Qual è il suo parere?

“L’Inps cerca di tirare l’acqua al suo mulino. E’ chiaro che il riconoscimento del diritto alla restituzione della
trattenuta operata mette in gioco una quantità enorme di denaro. In questa situazione lo Stato italiano tenterà di
tutto per sottrarsi all’obbligo di doverlo fare, ma, come si è visto, non paiono esservi molte vie d’uscita: la
trattenuta era legata al meccanismo di formazione del TFS. Mutato il regime la trattenuta non ha più ragione
d’essere perché il TFR costa meno. Non a caso il DCPM del 1999 è costretto a fare una complicata operazione,
eliminazione della trattenuta prima e riduzione della retribuzione poi, giustificata con la parità di trattamento. Era
più semplice dire che la trattenuta restava anche con il TFR, ma così il gioco sarebbe stato scoperto subito”.

Sempre Di Meglio ritiene che la Corte Costituzionale non poteva pronunciarsi su tale tematica, né lo potrà
in futuro, per il motivo semplicissimo che la trattenuta in questione per coloro che, assunti a partire dal
2000, si trovano in regime di TFR, non è prevista da alcuna legge, ma da una semplice circolare
dell’Inpdap, ora Inps. Cosa ne pensa?

“La persistenza della trattenuta per gli assunti dopo il 2000 è stabilita da un DCPM che recepisce un accordo
sindacale previsto espressamente dalla finanziaria 1999 (legge 448 del 1998). Altra cosa è che l’accordo
sindacale sia andato oltre la delega della finanziaria. Come si è detto all’inizio la trasformazione del TFS in TFR
era inizialmente finalizzata a finanziare la previdenza complementare che non è mai decollata. Il Governo ha
insistito per l’estensione del TFR anche per gli assunti dal 1° gennaio 2000 – e per i precari – senza però togliere
la trattenuta del 2,5 per cento. I sindacati, nei termini che sono spiegati, hanno ceduto in parte, salvando la parte
‘contributiva’ – TFR e pensioni – ma consentendo una ingiustificata diminuzione retributiva sulla retribuzione
mensile”.

Pare di capire dunque che chi ha un processo in corso possa stare tranquillo. Lei invita gli insegnanti e
gli altri impiegati pubblici che non abbiano ancora fatto ad agire in giudizio?

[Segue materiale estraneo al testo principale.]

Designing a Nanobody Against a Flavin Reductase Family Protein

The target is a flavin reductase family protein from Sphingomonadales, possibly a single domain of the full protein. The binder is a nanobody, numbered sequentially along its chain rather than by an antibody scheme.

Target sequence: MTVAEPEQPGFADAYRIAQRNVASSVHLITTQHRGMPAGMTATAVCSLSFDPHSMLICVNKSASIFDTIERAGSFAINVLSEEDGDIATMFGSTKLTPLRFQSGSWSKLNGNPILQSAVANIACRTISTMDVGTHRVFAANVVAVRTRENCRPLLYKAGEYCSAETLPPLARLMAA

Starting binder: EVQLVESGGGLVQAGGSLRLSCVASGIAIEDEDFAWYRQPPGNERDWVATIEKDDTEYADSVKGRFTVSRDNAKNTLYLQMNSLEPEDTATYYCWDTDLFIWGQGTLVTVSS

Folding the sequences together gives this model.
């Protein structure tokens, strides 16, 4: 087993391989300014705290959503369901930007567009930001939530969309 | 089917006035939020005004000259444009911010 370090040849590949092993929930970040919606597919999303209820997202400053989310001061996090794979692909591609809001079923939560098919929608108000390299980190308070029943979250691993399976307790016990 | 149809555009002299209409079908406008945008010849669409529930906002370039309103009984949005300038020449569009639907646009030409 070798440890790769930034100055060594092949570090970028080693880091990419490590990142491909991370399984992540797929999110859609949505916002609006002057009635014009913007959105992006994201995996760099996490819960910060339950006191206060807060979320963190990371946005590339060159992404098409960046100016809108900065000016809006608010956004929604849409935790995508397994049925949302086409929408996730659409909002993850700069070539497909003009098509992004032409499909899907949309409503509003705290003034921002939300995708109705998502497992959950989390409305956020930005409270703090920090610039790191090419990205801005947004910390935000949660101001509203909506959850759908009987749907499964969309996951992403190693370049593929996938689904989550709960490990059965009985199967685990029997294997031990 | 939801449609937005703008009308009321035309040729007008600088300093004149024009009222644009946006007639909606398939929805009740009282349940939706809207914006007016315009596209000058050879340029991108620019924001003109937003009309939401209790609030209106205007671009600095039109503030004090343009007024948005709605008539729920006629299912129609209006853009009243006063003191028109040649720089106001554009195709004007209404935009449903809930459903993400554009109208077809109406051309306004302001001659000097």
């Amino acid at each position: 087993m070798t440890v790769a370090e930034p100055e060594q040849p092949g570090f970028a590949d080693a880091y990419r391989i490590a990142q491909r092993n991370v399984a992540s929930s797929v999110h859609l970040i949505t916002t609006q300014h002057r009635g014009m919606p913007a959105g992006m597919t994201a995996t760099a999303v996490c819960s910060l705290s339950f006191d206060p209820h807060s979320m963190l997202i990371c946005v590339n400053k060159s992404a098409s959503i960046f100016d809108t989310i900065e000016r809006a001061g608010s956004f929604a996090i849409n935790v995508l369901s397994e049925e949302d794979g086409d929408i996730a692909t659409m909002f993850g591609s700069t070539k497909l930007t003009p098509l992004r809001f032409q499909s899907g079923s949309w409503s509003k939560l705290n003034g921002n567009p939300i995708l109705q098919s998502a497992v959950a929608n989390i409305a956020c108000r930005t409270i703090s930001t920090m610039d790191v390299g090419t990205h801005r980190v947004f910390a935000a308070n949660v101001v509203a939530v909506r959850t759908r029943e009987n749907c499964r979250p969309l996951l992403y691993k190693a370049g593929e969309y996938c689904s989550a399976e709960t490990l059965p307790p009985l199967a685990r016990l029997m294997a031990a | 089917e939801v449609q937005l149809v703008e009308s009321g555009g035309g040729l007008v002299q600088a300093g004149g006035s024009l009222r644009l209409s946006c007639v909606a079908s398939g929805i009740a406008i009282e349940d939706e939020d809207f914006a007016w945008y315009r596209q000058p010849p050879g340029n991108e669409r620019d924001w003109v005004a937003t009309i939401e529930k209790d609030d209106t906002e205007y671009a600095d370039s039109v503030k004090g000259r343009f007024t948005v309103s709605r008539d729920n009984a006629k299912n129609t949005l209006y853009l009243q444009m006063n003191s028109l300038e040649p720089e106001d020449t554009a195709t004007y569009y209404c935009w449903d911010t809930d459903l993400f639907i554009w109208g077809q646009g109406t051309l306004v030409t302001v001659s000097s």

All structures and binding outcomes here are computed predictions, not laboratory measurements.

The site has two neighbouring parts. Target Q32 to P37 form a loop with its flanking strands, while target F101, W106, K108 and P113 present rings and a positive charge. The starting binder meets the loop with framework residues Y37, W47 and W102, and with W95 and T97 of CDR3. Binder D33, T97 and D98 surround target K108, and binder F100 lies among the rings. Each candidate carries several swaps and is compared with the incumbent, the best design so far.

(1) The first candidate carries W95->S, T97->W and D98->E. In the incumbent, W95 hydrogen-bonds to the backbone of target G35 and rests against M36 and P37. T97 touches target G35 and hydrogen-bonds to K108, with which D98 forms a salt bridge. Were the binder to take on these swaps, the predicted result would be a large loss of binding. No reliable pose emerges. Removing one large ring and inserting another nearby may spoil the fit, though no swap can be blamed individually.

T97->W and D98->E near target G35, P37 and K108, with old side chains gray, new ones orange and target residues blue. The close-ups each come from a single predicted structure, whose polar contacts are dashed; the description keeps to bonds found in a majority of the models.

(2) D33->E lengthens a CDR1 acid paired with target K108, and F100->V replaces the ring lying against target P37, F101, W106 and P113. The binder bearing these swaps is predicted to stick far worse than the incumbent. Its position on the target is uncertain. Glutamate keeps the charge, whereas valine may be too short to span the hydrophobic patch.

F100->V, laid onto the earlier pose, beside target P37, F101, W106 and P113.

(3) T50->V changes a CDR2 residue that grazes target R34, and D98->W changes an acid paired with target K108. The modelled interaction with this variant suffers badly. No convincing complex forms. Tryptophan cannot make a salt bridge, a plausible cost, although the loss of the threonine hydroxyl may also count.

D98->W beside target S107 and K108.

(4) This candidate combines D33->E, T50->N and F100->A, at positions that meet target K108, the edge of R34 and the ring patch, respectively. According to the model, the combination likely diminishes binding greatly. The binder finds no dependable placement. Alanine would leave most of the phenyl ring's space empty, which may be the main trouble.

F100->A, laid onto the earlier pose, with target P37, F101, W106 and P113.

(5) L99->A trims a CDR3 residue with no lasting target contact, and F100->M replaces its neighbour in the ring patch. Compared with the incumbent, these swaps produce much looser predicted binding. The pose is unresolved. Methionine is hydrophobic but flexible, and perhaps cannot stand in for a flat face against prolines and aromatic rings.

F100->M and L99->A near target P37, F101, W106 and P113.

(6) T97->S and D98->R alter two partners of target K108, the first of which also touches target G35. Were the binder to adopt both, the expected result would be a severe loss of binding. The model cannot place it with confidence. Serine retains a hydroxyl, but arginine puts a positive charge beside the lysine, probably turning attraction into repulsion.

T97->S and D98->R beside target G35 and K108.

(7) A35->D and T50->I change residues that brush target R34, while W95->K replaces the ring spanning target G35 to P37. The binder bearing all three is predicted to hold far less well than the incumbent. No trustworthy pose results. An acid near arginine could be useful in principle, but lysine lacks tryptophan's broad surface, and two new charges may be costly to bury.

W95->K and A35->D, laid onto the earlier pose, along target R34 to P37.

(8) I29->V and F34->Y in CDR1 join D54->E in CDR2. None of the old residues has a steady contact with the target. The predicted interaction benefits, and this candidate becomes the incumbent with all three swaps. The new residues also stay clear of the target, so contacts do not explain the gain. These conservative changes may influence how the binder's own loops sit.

“Da quanto detto, ritengo che la questione sia tutta da giocare. Con gli avvocati Vincenzo De Michele e Tommaso
De Grandis, insieme ai quali ho studiato a fondo la questione, si è concluso che sotto il profilo giuridico i lavoratori
hanno pienamente ragione. Sotto quello politico vogliamo proprio vedere con quale coraggio i giudici potranno
avallare un vero e proprio ‘scippo’ in danno di lavoratori che è già stato ritenuto incostituzionale quanto è stato
applicato alla magistratura. Noi siamo intenzionati ad andare avanti, eventualmente anche con un passaggio alla
Corte Costituzionale e a quella europea di Lussemburgo per violazione del principio di parità di trattamento,
come si è visto, universalmente riconosciuto”.